Question

In a certain electronic transition in Hydrogen atom from an initial state to a final state, the difference of orbit radius is $8$ times the first Bohr radius. Which transition will satisfy the given condition?

• A. $7⟶1$
• B. $6⟶1$
• C. $5⟶1$
• D. $3⟶1$

Answer 1

Answer: (D)

$3⟶1$

Radius of $n^{th}$ bohr orbit $\Rightarrow r_n=\frac{n^2{h}^2}{4{\pi }^{2}mZ{e}^2}$

Given difference of bohr radius from initial to a final state. $d$ is $8$ times the first bohr radius.
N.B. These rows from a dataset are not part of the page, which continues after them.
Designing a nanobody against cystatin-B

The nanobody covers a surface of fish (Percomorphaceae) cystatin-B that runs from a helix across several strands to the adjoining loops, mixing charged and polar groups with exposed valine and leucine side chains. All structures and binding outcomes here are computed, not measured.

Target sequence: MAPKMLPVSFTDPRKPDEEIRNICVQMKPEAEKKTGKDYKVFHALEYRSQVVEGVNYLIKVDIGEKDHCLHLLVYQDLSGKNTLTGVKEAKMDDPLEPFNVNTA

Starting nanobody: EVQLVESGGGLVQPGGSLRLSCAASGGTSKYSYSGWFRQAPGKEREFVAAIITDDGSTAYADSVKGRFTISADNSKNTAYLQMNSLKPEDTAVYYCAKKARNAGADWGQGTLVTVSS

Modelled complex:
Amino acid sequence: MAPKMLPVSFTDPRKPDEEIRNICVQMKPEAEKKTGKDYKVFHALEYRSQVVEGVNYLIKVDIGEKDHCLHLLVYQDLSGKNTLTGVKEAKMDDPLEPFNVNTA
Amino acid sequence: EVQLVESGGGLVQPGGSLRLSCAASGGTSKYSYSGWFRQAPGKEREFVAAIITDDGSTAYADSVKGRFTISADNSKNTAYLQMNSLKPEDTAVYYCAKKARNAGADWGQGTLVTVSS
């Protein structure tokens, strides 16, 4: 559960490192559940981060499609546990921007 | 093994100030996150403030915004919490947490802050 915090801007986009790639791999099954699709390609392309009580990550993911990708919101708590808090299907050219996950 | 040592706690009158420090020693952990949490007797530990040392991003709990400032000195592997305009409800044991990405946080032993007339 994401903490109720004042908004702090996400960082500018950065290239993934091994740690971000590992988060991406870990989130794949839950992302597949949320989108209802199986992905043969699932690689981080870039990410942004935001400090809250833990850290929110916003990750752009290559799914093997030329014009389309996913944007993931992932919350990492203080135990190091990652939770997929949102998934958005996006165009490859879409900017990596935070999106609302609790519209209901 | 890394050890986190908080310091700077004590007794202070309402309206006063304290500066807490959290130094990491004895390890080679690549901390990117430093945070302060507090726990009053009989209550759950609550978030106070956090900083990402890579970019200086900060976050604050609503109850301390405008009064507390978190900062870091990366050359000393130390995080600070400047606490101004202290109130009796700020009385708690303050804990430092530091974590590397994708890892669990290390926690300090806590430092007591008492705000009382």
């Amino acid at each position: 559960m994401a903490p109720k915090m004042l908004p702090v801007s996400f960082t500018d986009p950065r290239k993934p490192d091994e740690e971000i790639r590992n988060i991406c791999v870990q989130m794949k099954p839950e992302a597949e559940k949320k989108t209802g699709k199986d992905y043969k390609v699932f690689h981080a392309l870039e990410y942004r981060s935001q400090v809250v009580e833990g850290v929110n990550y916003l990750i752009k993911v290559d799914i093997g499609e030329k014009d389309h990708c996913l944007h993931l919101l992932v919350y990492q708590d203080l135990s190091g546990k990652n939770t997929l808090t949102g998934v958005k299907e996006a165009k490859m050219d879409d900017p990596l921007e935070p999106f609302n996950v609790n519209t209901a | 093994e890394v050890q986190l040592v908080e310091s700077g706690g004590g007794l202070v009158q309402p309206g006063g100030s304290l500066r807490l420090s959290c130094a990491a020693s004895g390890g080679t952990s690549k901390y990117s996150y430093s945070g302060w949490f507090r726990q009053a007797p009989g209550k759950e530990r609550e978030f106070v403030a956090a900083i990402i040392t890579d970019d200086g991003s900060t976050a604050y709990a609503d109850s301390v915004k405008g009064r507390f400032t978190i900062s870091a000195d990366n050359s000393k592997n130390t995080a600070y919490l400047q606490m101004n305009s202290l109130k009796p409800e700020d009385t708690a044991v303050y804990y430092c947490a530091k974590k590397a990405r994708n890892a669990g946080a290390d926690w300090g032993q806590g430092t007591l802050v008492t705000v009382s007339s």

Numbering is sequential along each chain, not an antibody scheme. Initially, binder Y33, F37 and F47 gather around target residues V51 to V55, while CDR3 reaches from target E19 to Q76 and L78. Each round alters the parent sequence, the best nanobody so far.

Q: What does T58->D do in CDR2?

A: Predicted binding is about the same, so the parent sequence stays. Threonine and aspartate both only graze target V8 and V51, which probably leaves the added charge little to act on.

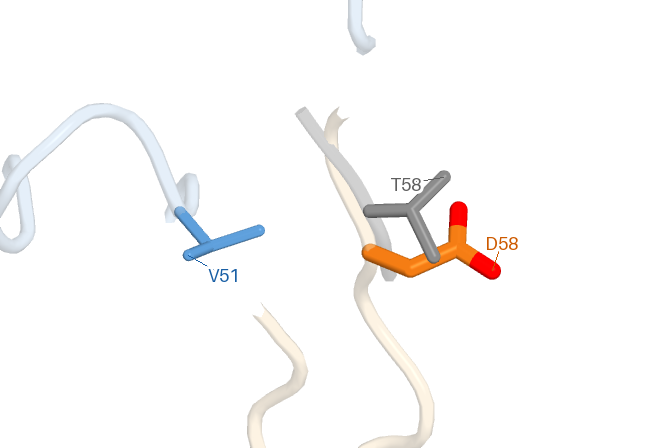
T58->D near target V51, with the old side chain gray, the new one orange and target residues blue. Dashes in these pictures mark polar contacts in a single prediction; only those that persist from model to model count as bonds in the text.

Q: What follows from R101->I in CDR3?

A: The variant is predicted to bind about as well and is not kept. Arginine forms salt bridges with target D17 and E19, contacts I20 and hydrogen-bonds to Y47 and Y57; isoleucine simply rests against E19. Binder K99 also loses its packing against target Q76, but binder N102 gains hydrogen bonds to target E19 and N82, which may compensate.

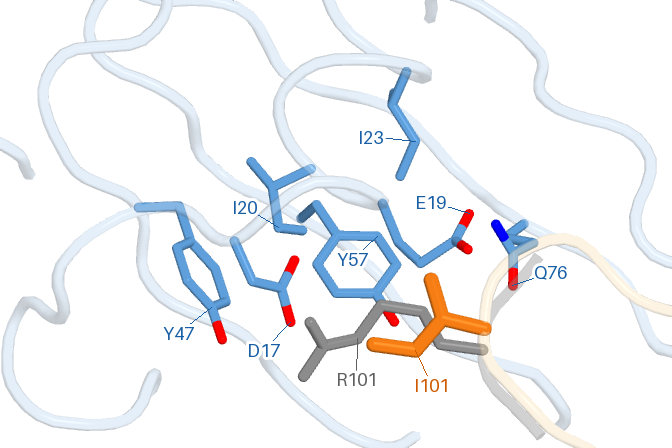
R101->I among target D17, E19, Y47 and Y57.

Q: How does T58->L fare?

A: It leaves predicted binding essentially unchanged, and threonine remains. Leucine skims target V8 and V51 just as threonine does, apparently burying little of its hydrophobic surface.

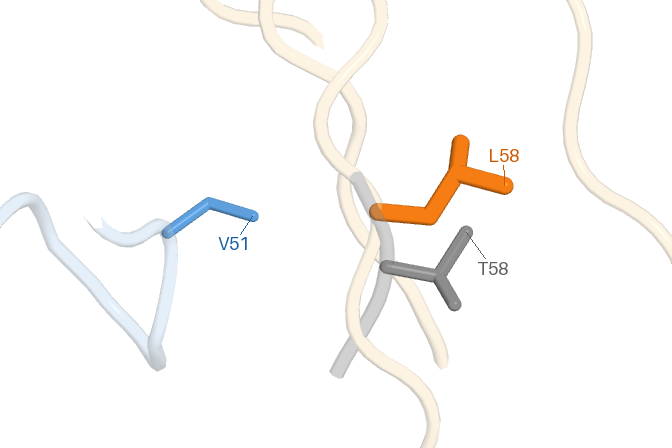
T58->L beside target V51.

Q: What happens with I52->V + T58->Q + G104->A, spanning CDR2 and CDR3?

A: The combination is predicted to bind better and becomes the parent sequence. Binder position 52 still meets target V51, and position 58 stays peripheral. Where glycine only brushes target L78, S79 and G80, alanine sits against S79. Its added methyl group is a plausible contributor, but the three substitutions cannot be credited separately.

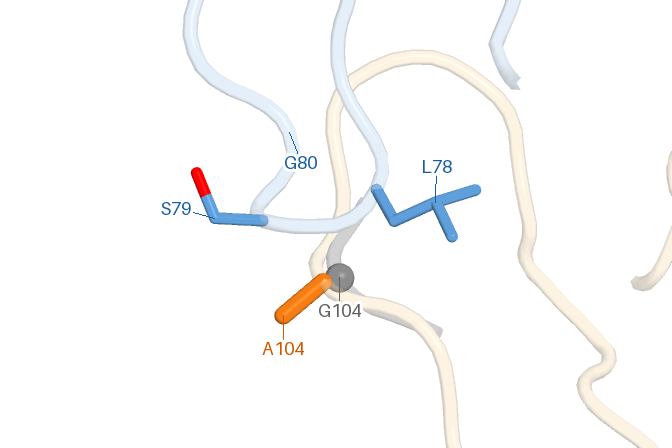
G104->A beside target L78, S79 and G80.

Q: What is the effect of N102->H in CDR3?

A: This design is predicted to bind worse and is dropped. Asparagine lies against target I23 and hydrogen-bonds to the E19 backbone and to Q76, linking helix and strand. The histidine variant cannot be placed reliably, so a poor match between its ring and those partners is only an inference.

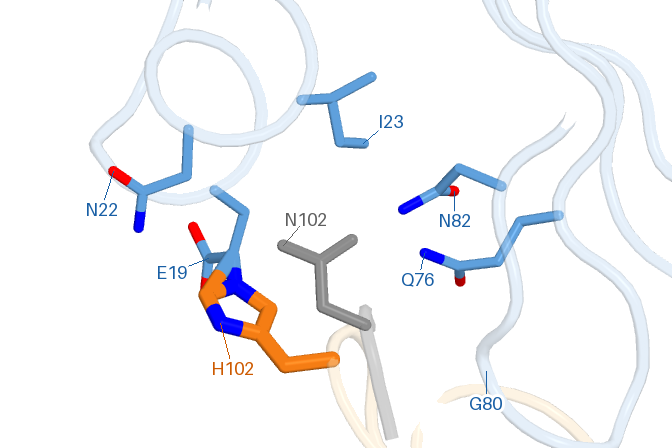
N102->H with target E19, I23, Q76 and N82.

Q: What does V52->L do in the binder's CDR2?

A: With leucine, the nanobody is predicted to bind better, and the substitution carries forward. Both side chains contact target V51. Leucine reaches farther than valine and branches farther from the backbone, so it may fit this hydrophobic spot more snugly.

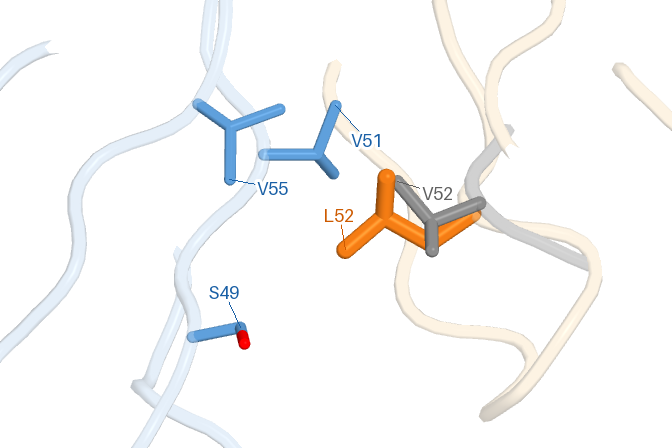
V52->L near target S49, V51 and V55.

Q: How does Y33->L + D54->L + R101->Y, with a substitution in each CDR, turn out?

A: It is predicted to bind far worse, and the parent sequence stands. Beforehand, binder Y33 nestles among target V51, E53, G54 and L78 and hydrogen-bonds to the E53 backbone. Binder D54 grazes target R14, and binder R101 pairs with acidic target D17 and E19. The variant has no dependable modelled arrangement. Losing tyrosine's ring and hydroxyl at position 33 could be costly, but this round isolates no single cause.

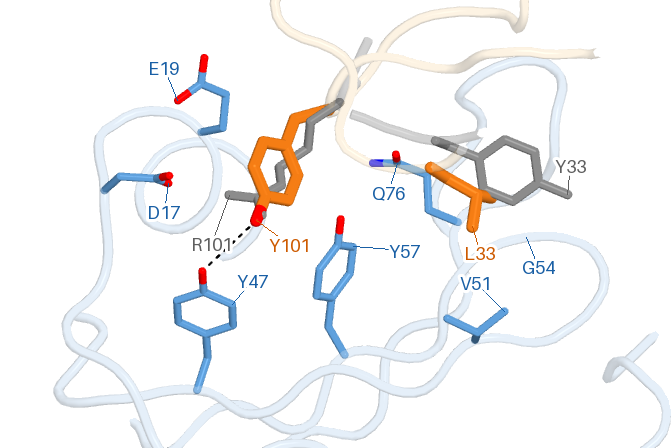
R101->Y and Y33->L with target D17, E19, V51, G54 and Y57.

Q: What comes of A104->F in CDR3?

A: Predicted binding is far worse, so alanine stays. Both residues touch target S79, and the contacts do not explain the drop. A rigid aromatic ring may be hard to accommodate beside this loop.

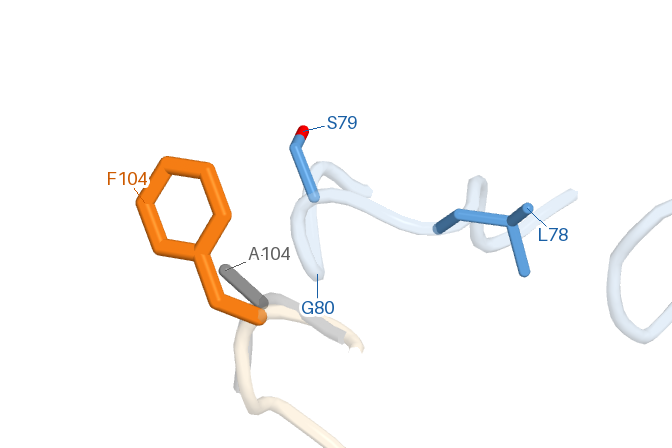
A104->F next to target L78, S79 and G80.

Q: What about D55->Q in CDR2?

Let initial state be $n_1$ and final state be $n_2$

$r_{n_2}=\frac{n_2^2{h}^2}{4{\pi }^{2}mZ{e}^2}....\left(i\right)$

$r_{n_1}=\frac{n_1^2{h}^2}{4{\pi }^{2}mZ{e}^2}....\left(ii\right)$

$r_{n_2}-r_{n_1}=\frac{8h^2}{4{\pi }^{2}mZ{e}^2}$

From (i) and (ii),

$n_2^2-n_1^2=8$

So, only tranisition $3\to 1$ satisfied the given condition.